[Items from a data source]
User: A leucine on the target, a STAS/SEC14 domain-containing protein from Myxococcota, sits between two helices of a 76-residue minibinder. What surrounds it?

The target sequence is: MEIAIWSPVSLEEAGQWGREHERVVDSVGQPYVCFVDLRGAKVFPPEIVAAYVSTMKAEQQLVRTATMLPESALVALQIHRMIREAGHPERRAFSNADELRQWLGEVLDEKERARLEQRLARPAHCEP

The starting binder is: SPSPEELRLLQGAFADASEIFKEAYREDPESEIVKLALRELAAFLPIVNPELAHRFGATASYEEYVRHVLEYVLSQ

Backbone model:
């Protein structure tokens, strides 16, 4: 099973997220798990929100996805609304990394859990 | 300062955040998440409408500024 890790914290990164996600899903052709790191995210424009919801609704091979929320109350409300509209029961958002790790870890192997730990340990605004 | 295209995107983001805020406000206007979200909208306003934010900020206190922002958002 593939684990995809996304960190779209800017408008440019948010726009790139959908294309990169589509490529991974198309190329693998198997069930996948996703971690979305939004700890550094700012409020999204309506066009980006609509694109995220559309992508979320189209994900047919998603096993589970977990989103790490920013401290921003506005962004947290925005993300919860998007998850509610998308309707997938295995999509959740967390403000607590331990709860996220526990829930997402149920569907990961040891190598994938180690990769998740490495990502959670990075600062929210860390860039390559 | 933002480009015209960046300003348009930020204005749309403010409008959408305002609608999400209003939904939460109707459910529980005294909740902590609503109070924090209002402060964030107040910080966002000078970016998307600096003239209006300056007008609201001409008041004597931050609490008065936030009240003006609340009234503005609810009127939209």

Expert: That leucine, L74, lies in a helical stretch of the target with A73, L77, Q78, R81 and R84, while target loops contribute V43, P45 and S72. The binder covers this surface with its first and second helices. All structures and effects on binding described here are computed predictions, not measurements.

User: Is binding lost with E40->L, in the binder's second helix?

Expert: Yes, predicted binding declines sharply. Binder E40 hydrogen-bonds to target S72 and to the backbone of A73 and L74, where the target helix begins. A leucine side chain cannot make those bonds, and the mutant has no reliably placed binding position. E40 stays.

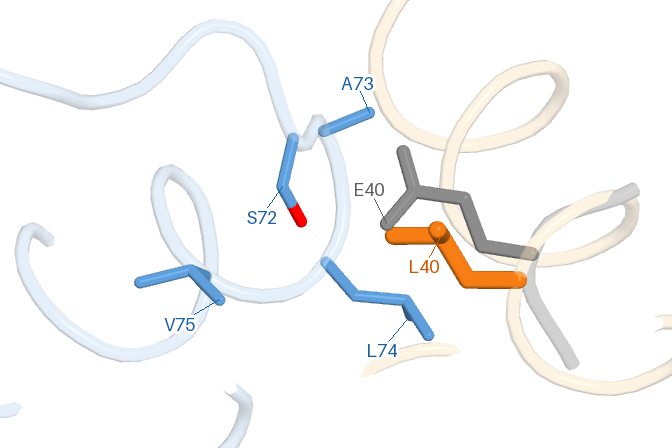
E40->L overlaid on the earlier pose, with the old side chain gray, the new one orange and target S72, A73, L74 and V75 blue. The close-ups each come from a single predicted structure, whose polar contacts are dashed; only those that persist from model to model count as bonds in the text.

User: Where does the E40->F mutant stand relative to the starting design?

TASK STATEMENT
In the records above, find each line that mentions the string "User", then copy it.

WRITTEN ANSWER
User: A leucine on the target, a STAS/SEC14 domain-containing protein from Myxococcota, sits between two helices of a 76-residue minibinder. What surrounds it?
User: Is binding lost with E40->L, in the binder's second helix?
User: Where does the E40->F mutant stand relative to the starting design?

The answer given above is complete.